TASK REQUIREMENTS
Count the lines below containing "antibody"; state the number only.

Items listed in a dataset
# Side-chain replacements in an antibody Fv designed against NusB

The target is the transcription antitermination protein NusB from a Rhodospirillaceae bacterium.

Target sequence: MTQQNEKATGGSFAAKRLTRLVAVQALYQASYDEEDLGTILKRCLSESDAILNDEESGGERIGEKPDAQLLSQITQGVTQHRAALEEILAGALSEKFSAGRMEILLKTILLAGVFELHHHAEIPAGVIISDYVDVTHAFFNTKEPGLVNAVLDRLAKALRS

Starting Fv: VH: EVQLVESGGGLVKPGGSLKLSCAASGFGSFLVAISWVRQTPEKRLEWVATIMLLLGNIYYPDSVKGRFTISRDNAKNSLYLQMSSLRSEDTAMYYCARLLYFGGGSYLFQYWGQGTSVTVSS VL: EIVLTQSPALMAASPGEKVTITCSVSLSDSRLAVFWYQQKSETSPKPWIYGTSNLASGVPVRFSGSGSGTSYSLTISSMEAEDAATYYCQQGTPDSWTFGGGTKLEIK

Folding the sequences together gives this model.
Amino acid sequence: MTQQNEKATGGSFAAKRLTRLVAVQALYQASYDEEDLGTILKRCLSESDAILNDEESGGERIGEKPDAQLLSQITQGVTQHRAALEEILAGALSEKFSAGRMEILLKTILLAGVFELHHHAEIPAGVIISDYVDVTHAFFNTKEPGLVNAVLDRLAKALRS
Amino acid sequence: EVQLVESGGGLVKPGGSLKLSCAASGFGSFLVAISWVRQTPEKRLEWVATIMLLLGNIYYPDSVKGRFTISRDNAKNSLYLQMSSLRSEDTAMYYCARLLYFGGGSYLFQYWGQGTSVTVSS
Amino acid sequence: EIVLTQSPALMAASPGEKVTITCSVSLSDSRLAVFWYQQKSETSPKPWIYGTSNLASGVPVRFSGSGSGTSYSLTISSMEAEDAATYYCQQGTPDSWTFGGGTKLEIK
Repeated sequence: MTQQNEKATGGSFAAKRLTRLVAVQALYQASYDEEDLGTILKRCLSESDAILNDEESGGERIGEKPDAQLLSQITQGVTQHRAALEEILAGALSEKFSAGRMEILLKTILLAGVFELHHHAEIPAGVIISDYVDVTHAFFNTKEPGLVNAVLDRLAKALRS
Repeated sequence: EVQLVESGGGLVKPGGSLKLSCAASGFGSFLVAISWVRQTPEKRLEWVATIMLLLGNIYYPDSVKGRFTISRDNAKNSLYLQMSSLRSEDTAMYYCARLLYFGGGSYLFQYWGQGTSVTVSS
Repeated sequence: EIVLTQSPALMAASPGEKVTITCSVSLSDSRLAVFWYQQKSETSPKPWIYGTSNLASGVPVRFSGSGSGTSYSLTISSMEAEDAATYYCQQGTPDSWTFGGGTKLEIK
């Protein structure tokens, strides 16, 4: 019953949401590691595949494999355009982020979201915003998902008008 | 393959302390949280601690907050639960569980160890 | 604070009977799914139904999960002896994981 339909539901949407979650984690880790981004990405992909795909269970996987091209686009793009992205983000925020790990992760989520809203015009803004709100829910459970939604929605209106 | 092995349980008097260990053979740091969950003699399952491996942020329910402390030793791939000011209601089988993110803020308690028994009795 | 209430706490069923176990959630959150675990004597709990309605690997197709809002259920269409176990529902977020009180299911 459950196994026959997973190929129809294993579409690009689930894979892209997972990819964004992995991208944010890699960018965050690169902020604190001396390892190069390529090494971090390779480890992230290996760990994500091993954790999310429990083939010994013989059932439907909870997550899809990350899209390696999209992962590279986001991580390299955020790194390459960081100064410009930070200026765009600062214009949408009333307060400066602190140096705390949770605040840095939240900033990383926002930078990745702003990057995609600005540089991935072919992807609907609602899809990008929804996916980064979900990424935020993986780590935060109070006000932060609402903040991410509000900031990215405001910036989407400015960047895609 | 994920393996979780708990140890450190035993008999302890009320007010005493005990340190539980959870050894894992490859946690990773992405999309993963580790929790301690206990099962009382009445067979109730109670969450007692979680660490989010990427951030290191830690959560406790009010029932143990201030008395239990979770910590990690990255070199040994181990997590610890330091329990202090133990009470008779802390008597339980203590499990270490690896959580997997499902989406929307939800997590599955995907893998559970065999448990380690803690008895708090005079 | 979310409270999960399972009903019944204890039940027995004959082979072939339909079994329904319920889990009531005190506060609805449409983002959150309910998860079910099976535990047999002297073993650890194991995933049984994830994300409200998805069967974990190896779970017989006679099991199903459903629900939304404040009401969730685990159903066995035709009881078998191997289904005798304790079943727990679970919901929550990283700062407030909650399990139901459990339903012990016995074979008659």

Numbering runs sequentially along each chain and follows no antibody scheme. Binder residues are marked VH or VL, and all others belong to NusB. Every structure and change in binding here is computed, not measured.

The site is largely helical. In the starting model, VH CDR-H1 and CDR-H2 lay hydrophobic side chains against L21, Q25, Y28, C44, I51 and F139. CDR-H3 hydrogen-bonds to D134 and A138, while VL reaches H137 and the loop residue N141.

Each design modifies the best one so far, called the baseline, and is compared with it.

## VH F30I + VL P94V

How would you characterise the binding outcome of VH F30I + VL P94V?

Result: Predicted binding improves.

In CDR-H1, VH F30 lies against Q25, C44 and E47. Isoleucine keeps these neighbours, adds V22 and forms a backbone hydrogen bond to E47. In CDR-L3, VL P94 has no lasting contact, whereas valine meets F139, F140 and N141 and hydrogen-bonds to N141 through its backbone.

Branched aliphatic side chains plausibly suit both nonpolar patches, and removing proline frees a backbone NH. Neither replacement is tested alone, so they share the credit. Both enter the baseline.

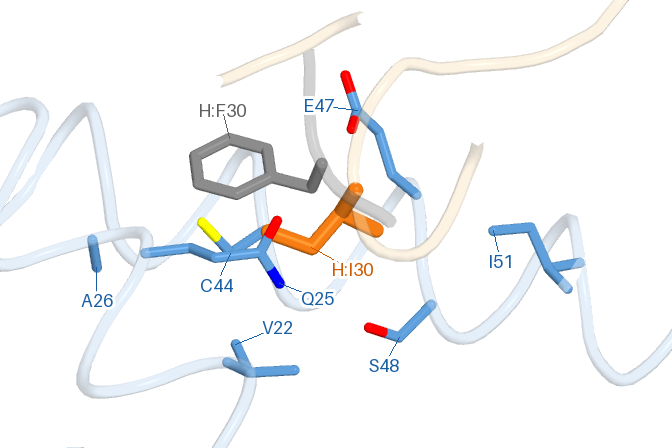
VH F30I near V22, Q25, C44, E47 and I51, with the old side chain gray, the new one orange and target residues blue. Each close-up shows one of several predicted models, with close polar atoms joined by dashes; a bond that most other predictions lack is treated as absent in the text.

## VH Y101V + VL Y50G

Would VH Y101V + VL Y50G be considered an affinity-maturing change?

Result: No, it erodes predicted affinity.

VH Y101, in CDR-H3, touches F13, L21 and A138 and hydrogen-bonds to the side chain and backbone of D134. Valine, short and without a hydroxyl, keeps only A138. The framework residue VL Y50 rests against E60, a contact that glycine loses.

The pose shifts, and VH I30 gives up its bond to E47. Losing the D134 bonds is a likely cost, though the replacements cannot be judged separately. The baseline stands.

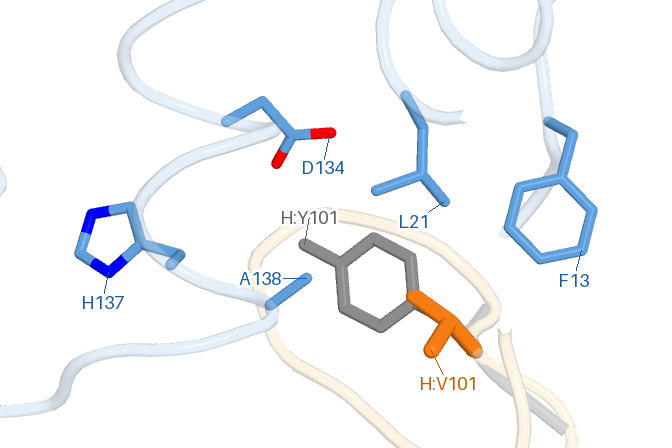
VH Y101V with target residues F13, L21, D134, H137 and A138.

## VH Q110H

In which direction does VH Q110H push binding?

REPLY
2